> [INSTRUCTIONS TO FOLLOW]: The span to repeat in the listing below runs from the line containing "The site was" to the line containing "All structures and", inclusive. Repeat it exactly, and only it.
━━━━━━━━
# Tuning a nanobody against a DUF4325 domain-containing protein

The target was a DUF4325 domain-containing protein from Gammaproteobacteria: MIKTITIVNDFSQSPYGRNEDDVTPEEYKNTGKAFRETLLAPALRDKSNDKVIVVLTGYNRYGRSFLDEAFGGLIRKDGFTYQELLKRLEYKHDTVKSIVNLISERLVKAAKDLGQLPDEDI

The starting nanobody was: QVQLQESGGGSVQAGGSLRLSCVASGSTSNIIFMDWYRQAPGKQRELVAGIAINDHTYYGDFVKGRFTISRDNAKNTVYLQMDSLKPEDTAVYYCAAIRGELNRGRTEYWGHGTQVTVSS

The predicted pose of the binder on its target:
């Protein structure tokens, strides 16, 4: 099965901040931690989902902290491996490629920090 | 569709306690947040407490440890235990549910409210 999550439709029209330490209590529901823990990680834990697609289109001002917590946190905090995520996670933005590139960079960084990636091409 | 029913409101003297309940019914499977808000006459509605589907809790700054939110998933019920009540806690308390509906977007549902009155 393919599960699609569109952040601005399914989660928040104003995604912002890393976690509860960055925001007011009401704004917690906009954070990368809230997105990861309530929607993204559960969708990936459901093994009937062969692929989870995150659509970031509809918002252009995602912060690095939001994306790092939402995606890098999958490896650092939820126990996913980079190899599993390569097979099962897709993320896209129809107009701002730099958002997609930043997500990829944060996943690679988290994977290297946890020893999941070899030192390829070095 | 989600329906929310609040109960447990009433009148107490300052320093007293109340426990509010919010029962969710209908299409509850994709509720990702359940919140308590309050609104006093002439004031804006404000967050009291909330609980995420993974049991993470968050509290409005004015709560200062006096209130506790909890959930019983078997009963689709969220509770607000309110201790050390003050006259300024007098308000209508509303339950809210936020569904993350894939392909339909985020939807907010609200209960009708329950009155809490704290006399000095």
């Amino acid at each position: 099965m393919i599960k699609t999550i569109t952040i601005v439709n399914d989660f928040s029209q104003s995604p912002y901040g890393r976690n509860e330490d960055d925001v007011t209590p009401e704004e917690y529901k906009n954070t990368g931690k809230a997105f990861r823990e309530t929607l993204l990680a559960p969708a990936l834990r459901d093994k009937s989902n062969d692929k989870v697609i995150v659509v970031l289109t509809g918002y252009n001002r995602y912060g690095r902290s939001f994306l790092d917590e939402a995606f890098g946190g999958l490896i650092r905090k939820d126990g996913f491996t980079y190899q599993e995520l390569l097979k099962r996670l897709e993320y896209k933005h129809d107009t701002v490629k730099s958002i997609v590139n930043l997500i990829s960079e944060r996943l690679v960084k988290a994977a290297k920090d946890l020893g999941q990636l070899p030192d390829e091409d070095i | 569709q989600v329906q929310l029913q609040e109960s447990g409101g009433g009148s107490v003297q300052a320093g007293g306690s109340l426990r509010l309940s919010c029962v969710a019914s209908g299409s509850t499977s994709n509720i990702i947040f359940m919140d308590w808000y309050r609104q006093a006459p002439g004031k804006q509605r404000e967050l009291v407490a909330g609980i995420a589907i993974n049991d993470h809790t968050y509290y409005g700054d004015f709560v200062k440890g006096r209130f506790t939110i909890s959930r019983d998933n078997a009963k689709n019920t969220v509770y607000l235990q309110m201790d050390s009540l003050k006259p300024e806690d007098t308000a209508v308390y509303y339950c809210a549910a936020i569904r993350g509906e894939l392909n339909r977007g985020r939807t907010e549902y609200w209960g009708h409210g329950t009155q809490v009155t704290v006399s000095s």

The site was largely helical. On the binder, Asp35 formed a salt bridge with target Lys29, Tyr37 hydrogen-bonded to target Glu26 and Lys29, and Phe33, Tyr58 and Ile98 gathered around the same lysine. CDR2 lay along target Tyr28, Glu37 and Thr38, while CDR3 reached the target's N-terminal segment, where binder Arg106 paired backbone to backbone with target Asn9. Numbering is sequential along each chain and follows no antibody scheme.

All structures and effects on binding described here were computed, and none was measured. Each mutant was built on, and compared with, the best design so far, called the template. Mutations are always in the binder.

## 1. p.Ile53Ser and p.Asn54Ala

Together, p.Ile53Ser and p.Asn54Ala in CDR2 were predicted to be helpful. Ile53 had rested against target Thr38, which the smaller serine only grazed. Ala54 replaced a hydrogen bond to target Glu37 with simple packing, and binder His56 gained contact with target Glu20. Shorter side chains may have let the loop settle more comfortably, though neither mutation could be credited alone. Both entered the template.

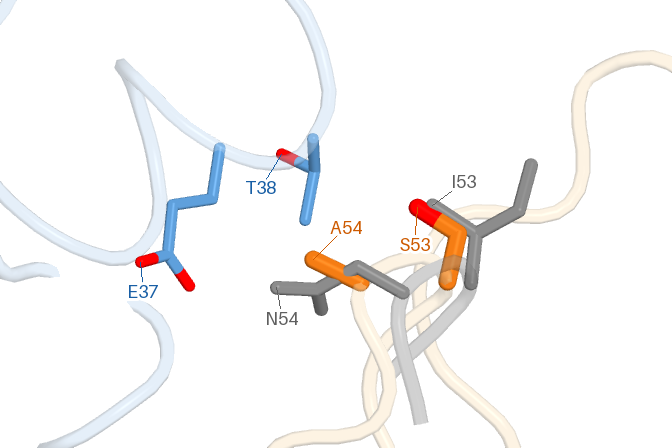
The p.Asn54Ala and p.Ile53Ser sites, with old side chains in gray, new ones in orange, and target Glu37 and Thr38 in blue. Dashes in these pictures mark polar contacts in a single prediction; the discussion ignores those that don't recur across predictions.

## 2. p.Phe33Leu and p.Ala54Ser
━━━━━━━━
> [EXERCISE RESULT]:
The site was largely helical. On the binder, Asp35 formed a salt bridge with target Lys29, Tyr37 hydrogen-bonded to target Glu26 and Lys29, and Phe33, Tyr58 and Ile98 gathered around the same lysine. CDR2 lay along target Tyr28, Glu37 and Thr38, while CDR3 reached the target's N-terminal segment, where binder Arg106 paired backbone to backbone with target Asn9. Numbering is sequential along each chain and follows no antibody scheme.

All structures and effects on binding described here were computed, and none was measured. Each mutant was built on, and compared with, the best design so far, called the template. Mutations are always in the binder.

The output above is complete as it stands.